The episode brings together immediate reactions from Louisa Buck, Jane Morris, and Luke on the central exhibition, which spans more than 100 artists across the Central Pavilion in the Giardini and the Arsenale. Rather than treating the Biennale as a single event, the conversation places it within the larger ecology of Venice itself, where official collateral exhibitions, performances, and institutional shows extend the exhibition’s reach far beyond the main sites.
Luke also speaks with Gabrielle Goliath, whose work for the South African pavilion was canceled and is now being staged in a church in Venice, and with Lubaina Himid, who is exhibiting in the British pavilion in the Giardini.
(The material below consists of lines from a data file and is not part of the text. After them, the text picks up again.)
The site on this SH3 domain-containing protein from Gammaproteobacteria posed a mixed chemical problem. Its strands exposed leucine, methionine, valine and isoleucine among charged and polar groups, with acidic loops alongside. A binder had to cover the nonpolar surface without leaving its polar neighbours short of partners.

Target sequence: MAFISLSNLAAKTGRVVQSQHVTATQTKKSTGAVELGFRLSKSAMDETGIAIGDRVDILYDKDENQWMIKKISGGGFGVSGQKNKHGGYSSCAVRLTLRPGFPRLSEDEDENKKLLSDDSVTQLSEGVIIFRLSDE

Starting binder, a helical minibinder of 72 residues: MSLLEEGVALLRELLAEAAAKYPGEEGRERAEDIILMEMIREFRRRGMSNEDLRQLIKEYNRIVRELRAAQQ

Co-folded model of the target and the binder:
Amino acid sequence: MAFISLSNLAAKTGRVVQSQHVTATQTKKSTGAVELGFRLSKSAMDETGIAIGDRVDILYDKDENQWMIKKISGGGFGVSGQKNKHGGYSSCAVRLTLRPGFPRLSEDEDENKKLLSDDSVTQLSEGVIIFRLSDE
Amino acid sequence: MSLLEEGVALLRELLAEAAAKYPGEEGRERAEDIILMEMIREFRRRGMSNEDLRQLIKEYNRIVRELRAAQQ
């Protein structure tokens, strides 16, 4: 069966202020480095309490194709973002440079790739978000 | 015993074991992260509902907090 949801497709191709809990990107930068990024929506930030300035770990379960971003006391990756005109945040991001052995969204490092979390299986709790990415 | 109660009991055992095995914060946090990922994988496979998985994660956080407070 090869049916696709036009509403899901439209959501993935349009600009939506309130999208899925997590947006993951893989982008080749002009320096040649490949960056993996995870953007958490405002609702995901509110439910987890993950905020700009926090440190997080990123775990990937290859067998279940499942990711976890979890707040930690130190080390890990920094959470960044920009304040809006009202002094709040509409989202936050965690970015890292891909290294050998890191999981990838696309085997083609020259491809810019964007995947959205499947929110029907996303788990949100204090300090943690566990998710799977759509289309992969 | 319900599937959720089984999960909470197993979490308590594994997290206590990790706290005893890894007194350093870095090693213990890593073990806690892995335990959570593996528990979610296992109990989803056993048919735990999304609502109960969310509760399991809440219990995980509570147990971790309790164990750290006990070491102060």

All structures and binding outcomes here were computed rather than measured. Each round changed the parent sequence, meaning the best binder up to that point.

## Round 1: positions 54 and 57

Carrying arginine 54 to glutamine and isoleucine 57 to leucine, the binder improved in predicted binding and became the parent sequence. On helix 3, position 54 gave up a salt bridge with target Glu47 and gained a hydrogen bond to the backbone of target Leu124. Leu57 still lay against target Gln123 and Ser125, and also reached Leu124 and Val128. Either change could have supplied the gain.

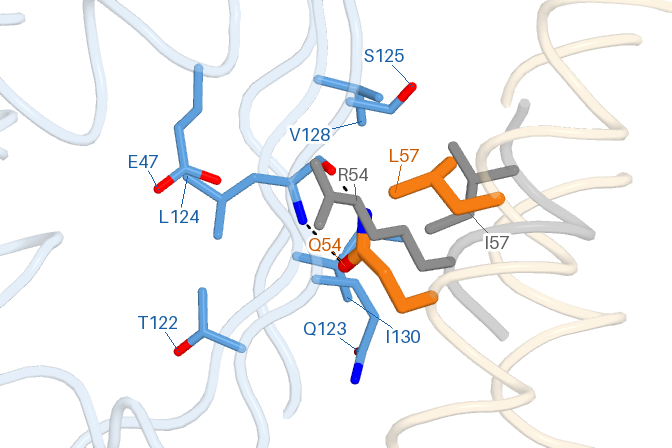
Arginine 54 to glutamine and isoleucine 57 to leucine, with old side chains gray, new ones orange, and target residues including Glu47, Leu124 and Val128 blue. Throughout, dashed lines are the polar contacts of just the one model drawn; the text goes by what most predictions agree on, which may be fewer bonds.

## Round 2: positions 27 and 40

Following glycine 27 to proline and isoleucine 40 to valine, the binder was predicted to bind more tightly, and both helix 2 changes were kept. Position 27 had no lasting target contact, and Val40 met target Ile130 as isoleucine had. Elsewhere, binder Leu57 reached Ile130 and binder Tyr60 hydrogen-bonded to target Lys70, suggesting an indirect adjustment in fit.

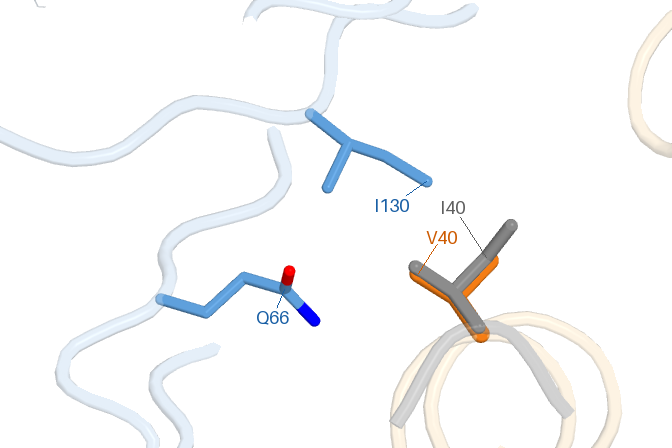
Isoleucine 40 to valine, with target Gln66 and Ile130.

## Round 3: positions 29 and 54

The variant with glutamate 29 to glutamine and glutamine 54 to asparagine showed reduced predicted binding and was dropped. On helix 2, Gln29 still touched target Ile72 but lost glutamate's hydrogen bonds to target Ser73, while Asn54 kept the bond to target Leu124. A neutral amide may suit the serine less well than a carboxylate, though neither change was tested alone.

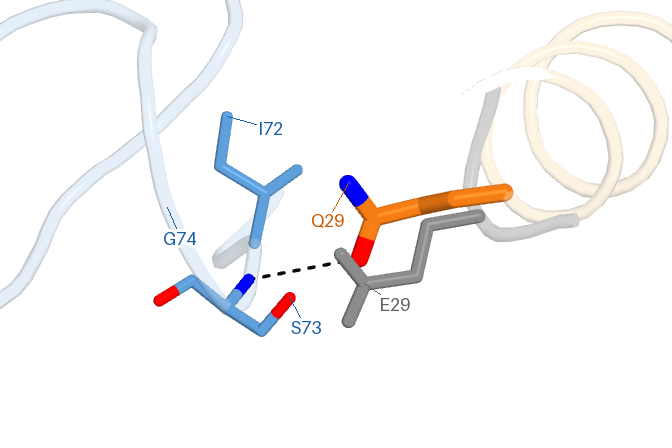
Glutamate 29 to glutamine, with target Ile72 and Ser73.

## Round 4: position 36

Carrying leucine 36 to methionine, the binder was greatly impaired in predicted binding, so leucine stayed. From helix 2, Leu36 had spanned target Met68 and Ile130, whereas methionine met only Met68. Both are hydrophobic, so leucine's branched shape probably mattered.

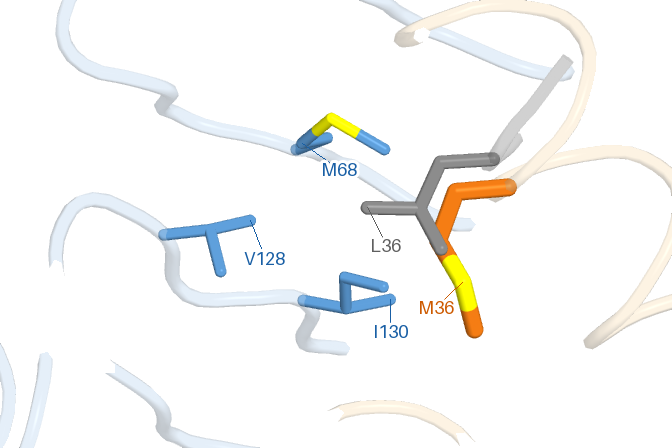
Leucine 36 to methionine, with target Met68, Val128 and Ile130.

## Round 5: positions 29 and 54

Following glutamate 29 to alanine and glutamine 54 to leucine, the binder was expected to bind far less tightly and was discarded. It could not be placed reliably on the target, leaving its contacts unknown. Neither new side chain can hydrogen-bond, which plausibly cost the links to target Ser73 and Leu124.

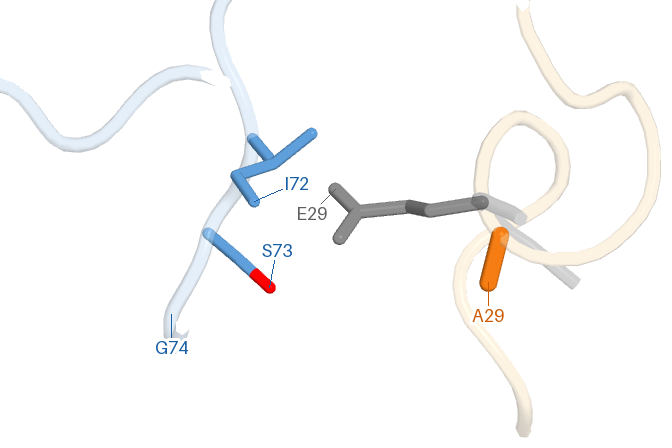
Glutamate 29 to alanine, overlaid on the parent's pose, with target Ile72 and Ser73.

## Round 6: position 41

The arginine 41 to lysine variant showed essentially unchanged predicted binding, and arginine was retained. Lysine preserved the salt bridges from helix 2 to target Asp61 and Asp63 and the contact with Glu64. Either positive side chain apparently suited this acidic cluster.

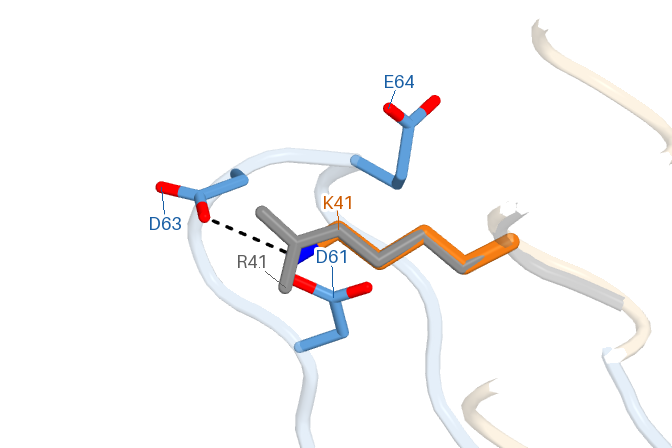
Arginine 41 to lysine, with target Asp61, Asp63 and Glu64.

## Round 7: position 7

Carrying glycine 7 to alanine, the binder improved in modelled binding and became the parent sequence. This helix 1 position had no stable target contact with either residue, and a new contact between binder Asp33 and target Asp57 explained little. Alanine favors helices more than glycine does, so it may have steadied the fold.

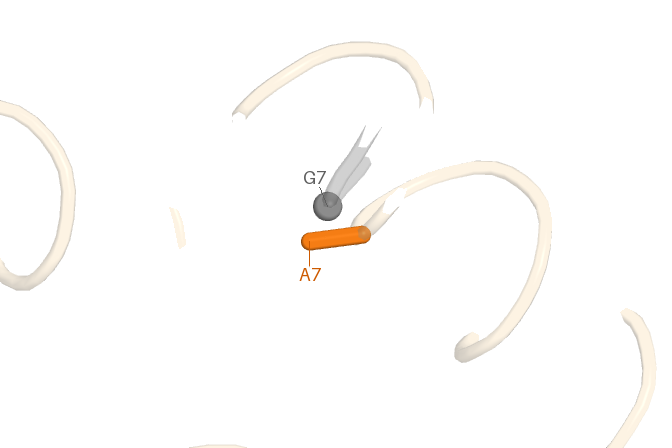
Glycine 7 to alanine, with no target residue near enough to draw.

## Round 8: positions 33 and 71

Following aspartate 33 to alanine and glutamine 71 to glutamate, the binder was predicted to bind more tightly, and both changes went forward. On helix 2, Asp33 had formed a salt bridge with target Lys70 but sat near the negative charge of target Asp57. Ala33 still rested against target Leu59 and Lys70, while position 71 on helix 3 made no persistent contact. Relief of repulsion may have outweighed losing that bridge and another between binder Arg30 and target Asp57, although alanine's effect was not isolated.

The episode widens further with Saidiya Hartman, whose essays inspired Minor Music at the End of the World at the Goldoni Theatre, a production that includes contributions from Arthur Jafa, Precious Okoyomon, and Okwui Okpokwaseli.
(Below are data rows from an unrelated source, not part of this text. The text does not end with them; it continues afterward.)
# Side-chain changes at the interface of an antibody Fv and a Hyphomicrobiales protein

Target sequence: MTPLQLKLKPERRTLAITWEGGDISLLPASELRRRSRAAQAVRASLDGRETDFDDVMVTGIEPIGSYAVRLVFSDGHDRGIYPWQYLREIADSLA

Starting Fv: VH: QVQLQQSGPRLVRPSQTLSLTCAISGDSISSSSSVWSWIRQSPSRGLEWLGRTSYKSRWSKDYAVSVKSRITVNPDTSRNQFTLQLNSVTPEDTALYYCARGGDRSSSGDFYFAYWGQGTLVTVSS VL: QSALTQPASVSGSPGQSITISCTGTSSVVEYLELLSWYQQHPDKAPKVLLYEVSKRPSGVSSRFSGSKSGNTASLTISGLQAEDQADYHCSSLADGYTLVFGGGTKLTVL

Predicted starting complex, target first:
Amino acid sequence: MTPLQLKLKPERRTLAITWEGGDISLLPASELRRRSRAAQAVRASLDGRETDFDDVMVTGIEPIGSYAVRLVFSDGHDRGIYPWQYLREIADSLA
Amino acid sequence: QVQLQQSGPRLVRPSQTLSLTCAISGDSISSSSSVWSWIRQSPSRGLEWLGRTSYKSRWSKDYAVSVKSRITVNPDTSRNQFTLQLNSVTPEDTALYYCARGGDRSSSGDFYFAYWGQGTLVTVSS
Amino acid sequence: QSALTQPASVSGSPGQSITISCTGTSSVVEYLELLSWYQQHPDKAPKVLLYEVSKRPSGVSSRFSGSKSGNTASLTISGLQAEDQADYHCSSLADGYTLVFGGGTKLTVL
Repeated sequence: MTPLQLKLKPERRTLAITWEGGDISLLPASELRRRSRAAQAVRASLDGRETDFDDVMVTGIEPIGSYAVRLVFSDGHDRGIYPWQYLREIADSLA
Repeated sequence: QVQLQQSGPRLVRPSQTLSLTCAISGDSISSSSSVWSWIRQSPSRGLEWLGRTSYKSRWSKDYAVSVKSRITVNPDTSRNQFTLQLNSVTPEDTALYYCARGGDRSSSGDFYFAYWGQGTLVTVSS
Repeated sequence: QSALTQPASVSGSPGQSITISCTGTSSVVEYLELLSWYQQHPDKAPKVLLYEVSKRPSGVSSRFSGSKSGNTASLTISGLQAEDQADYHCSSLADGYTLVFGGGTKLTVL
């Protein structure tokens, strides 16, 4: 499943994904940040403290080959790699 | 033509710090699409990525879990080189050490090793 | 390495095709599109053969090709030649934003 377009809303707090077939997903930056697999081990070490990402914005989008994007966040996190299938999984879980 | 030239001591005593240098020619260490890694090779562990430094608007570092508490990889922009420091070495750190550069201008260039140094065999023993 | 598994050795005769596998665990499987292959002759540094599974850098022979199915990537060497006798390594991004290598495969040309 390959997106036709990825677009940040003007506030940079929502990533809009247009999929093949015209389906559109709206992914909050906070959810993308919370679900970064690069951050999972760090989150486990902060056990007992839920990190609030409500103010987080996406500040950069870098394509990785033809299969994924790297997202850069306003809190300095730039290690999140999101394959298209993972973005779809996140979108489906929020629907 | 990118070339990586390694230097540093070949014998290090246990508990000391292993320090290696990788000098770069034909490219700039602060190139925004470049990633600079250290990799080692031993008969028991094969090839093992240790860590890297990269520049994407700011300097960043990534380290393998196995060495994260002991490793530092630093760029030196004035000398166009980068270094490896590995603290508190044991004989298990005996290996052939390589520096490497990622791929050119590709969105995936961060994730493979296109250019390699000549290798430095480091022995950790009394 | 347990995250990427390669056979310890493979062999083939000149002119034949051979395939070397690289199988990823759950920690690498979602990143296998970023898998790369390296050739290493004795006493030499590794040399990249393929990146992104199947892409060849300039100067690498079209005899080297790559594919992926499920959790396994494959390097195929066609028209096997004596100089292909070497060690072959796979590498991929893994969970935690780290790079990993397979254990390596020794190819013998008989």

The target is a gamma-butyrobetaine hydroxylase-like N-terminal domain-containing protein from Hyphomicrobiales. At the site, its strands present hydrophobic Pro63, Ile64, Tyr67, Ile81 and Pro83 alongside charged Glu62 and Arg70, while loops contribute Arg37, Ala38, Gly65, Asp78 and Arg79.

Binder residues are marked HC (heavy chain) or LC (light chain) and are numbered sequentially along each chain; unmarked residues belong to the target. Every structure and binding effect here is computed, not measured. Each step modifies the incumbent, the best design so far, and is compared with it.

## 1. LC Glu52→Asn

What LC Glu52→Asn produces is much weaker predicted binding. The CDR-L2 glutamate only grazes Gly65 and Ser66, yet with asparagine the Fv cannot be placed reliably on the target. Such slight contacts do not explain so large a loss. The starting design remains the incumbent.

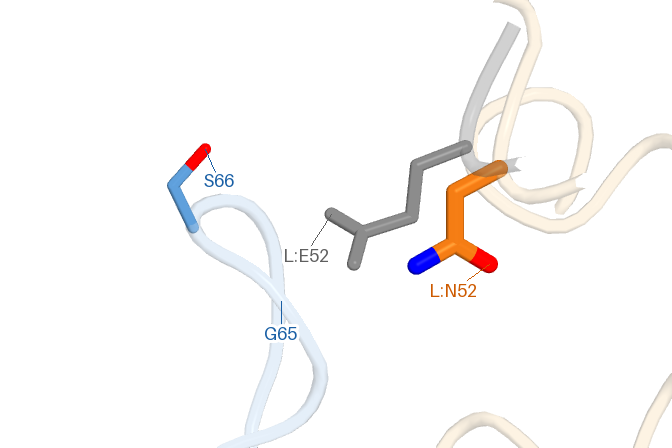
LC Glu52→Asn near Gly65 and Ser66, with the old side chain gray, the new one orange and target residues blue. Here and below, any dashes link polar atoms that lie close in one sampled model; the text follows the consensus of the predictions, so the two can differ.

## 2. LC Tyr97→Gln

Another segment turns to Official. Unofficial. Belarus., a collateral project by Belarus Free Theatre, as Alexander Morrison speaks with Daniella Kaliada about the team behind it. The episode closes, as these Venice specials often do, with a work of historical weight: Jacopo Tintoretto’s The Last Supper and The Israelites in the Desert, painted for the presbytery of the Basilica of San Giorgio Maggiore in 1591-92.
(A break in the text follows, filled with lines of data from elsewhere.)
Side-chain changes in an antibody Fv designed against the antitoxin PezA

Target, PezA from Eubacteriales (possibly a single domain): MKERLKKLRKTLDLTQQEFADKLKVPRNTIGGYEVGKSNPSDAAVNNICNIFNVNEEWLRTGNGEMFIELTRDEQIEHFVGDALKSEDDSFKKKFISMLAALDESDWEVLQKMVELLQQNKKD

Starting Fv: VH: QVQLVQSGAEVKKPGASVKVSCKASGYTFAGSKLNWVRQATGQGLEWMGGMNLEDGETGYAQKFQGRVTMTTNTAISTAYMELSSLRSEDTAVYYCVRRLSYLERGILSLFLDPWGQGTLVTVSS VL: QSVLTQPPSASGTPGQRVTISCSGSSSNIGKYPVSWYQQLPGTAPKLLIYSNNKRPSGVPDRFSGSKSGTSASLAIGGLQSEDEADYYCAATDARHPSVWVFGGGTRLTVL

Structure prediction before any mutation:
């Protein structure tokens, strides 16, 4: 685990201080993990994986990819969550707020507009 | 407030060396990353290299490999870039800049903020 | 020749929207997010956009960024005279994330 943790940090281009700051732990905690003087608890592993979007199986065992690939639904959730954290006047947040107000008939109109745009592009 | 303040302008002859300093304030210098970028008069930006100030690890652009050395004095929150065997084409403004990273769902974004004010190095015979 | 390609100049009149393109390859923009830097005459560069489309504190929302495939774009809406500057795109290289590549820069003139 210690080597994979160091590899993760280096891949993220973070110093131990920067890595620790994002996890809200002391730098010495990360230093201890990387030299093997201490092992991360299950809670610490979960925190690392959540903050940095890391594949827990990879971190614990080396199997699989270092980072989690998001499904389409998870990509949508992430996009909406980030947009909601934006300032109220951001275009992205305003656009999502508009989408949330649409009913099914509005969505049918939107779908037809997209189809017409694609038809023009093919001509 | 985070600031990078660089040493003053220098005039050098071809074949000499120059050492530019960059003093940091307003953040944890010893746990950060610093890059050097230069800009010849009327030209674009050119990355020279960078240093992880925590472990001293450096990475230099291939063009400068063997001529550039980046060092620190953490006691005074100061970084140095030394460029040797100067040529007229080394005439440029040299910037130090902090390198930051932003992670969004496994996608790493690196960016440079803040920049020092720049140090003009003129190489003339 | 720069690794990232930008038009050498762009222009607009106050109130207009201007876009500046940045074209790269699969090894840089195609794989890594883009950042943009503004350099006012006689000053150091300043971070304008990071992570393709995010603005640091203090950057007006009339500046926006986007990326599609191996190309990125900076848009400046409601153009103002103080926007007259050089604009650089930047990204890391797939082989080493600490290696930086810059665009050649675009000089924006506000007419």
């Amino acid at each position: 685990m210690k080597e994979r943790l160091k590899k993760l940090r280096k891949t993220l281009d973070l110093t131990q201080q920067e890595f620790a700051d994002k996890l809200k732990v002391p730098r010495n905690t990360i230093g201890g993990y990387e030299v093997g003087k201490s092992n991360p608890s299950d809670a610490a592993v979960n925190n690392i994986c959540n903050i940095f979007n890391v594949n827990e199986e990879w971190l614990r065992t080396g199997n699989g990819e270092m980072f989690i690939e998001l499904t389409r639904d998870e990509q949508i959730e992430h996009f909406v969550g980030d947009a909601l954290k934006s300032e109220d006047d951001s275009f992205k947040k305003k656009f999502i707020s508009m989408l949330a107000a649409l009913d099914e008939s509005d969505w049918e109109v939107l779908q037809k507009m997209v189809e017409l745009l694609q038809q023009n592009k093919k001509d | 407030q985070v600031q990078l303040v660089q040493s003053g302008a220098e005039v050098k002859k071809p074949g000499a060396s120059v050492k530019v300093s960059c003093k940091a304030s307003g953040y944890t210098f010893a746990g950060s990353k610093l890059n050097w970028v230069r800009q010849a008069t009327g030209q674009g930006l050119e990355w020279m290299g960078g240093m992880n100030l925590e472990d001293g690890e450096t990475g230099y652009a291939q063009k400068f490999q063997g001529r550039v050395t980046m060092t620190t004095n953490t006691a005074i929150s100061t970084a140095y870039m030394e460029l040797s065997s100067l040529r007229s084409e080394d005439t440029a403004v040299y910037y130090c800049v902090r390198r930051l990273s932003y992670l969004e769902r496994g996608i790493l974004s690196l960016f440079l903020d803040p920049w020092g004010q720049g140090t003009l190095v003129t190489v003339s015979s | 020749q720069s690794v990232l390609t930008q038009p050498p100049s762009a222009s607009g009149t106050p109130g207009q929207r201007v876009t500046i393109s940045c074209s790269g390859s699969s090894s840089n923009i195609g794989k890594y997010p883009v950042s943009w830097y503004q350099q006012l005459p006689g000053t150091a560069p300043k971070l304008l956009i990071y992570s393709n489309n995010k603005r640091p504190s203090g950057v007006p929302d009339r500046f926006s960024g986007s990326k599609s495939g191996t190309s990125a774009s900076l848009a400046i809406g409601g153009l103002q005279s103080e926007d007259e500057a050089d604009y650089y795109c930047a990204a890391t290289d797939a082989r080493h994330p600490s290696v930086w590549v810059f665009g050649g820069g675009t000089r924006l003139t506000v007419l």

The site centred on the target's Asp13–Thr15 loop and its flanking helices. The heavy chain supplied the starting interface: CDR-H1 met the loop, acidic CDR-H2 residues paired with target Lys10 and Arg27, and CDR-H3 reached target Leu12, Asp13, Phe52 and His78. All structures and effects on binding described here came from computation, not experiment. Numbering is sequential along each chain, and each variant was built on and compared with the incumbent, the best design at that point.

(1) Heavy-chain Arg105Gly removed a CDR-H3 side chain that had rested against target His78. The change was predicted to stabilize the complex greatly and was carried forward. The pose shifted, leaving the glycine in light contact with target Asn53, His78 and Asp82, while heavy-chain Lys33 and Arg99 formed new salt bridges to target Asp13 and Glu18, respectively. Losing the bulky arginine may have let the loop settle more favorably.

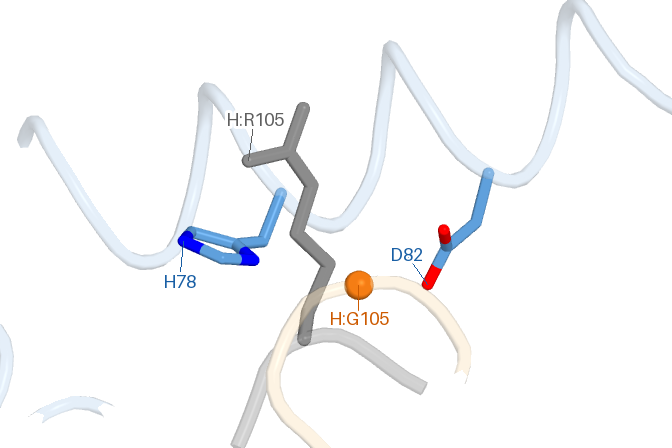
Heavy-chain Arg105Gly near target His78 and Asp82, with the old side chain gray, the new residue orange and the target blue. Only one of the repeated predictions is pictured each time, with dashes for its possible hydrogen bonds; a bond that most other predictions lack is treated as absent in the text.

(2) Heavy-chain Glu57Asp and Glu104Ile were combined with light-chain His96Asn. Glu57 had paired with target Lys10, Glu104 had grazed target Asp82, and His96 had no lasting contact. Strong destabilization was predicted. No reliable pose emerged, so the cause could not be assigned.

The pair has just returned to the basilica after a major conservation project funded by Save Venice, and Luke’s conversation with the charity’s Senior Researcher, Gabriele Matino, underscores how the Biennale’s present tense continues to sit beside Venice’s long conservation history. In a city where contemporary art and restoration are never far apart, the episode offers a clear reminder that Venice remains both stage and archive.